Every line holding the string "bridge" is to be copied from the entries below.

(Collected data entries)
•••

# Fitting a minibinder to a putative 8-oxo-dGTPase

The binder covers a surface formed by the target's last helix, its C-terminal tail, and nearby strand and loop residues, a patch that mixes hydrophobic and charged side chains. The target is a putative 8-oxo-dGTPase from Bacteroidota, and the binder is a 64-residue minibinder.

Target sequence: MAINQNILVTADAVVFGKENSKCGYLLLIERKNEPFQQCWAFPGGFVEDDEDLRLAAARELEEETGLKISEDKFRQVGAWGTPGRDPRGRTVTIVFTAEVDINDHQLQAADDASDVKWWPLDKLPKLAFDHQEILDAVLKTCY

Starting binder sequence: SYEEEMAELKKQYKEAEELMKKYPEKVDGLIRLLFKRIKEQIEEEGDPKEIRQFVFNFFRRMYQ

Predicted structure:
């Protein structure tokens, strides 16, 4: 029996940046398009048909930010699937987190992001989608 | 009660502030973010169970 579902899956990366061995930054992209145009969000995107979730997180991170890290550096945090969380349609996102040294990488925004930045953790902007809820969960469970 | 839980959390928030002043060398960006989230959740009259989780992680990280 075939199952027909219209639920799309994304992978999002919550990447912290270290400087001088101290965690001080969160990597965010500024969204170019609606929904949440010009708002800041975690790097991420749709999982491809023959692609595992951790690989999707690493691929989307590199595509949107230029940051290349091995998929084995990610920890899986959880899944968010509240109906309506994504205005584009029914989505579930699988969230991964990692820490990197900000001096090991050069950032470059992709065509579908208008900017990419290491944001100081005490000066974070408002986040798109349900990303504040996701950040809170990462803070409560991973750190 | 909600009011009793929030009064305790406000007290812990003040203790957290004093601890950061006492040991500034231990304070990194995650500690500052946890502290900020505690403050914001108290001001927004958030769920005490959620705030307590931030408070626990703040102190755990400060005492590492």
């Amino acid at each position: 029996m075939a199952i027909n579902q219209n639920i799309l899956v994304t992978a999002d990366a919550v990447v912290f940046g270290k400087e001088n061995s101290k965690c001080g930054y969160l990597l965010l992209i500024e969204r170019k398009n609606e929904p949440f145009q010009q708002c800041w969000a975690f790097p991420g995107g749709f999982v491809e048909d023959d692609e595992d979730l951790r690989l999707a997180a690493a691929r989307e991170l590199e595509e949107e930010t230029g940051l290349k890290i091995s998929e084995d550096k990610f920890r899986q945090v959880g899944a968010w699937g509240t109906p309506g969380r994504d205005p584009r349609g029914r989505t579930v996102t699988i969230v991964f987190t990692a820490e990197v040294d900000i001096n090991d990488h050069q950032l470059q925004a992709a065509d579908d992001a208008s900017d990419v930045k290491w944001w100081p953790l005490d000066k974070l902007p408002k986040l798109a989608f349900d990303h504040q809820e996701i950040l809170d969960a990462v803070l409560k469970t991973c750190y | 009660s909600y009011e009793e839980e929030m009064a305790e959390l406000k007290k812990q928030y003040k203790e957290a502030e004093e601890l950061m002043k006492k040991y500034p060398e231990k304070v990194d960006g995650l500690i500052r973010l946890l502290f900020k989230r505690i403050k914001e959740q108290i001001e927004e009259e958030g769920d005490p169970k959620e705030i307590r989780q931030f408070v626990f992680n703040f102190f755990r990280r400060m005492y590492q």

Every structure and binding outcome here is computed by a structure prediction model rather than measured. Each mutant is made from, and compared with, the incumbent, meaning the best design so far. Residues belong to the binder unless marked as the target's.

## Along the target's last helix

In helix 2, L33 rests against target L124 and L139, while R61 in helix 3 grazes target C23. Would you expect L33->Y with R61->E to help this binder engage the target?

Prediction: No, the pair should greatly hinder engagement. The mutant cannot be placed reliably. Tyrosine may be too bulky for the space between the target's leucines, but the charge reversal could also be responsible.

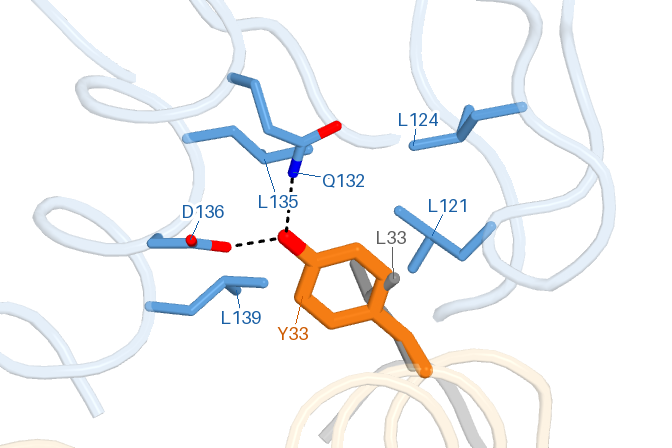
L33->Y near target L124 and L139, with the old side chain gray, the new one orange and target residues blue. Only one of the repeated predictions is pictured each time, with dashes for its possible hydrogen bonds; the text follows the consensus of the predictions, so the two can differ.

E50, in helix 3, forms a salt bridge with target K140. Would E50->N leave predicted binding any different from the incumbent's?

•••

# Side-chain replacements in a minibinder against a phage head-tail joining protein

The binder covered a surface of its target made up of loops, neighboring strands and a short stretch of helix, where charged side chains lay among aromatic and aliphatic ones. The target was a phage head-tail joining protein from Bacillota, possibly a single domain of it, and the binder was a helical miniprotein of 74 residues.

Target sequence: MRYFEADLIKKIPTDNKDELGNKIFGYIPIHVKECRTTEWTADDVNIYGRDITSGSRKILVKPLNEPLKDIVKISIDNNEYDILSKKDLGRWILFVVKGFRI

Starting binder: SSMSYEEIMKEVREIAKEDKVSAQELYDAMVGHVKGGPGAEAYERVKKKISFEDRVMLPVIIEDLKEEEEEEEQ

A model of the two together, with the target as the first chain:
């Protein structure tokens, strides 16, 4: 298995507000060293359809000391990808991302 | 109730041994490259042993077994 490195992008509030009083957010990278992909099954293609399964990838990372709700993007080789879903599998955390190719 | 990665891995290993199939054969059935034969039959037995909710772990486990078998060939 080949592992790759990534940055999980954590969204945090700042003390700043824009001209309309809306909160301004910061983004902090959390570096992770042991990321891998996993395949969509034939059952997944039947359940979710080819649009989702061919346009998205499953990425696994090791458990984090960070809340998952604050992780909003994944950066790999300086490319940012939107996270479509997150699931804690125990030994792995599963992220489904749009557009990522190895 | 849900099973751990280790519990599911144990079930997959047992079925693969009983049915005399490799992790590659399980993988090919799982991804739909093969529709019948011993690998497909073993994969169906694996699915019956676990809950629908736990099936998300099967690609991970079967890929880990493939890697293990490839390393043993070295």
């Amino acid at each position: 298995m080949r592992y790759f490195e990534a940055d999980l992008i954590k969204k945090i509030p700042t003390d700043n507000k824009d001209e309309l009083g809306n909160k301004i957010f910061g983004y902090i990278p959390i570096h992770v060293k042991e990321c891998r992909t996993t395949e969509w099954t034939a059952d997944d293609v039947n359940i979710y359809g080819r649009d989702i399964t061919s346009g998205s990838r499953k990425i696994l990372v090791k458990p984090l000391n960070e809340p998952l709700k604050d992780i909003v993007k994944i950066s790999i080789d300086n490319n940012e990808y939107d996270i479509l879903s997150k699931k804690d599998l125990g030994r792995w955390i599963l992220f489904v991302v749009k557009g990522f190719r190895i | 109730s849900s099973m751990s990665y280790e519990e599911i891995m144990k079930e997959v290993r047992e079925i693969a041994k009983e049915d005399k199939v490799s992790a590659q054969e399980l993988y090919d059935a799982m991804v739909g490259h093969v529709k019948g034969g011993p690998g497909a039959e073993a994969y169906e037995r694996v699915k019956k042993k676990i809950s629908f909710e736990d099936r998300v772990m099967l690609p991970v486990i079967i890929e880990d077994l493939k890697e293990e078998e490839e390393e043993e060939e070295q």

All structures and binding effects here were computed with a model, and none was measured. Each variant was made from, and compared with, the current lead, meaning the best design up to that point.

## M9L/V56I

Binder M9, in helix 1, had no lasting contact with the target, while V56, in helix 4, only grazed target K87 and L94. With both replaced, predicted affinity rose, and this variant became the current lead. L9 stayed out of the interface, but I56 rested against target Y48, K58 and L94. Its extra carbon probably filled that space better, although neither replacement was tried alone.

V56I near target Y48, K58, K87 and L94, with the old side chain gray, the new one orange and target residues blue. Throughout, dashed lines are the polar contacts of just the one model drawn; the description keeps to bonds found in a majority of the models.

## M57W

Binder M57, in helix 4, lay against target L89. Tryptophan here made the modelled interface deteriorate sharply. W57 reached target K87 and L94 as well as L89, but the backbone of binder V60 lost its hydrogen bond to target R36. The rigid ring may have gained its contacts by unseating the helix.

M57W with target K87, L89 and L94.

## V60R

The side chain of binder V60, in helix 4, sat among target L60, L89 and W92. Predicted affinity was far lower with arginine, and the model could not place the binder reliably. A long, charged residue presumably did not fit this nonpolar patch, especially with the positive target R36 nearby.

•••

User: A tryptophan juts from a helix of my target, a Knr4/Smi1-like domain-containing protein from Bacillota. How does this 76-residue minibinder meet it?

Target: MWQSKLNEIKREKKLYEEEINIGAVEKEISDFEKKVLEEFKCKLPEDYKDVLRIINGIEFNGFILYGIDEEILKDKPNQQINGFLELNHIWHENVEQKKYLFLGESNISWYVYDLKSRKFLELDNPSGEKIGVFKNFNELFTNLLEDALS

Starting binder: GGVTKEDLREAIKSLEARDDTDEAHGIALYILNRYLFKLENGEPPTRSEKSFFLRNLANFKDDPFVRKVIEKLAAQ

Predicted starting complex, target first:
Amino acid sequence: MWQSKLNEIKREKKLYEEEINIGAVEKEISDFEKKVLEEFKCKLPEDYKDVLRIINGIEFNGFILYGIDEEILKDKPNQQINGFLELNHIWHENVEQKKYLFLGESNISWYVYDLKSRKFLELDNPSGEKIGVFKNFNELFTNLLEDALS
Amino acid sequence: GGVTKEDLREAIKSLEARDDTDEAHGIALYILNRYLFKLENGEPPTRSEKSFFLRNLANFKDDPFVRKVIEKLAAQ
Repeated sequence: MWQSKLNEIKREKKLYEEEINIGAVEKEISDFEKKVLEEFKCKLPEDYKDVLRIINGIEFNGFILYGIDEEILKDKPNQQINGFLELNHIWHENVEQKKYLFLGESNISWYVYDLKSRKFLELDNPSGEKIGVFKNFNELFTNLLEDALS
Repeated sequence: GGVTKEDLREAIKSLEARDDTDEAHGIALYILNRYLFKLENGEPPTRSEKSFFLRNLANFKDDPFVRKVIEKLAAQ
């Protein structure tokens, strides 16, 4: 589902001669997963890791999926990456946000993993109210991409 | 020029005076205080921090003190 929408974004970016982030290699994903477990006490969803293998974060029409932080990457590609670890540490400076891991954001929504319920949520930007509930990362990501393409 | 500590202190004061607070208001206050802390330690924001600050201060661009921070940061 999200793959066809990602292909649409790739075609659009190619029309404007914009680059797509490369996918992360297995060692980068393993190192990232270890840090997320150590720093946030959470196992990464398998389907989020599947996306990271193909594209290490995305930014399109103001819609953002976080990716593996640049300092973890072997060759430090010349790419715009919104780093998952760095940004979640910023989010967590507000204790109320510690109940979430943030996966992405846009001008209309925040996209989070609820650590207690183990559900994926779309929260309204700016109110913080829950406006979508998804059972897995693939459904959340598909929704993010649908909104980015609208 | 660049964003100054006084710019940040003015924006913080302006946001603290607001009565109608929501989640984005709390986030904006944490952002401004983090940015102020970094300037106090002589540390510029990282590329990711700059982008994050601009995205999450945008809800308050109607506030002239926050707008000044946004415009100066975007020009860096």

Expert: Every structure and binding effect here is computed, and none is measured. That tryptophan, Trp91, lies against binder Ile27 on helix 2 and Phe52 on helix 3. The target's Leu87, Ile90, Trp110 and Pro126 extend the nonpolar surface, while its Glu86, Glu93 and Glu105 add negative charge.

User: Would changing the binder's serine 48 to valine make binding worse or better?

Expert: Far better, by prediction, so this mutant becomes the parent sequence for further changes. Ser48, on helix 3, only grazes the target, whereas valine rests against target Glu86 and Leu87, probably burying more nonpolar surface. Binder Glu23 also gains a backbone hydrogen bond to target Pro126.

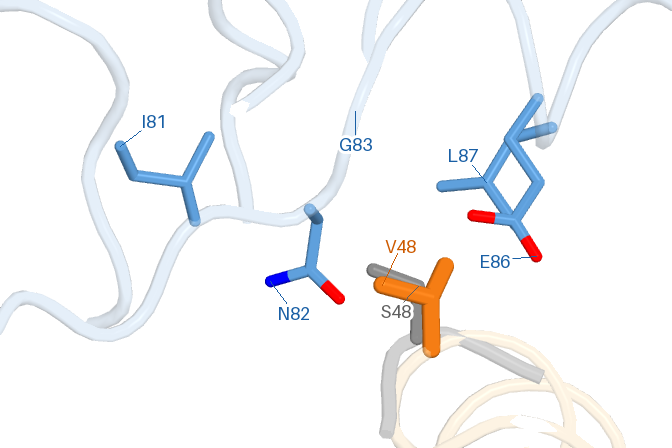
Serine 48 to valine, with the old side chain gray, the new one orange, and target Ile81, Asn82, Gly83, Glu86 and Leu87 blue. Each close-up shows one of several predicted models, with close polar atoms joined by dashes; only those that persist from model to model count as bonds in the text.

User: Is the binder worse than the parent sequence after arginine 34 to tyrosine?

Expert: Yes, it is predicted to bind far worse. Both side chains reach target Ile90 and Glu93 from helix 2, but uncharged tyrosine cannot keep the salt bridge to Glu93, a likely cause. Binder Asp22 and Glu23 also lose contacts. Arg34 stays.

•••

Answer to the exercise »
E50, in helix 3, forms a salt bridge with target K140. Would E50->N leave predicted binding any different from the incumbent's?
Expert: Yes, it is predicted to bind far worse. Both side chains reach target Ile90 and Glu93 from helix 2, but uncharged tyrosine cannot keep the salt bridge to Glu93, a likely cause. Binder Asp22 and Glu23 also lose contacts. Arg34 stays.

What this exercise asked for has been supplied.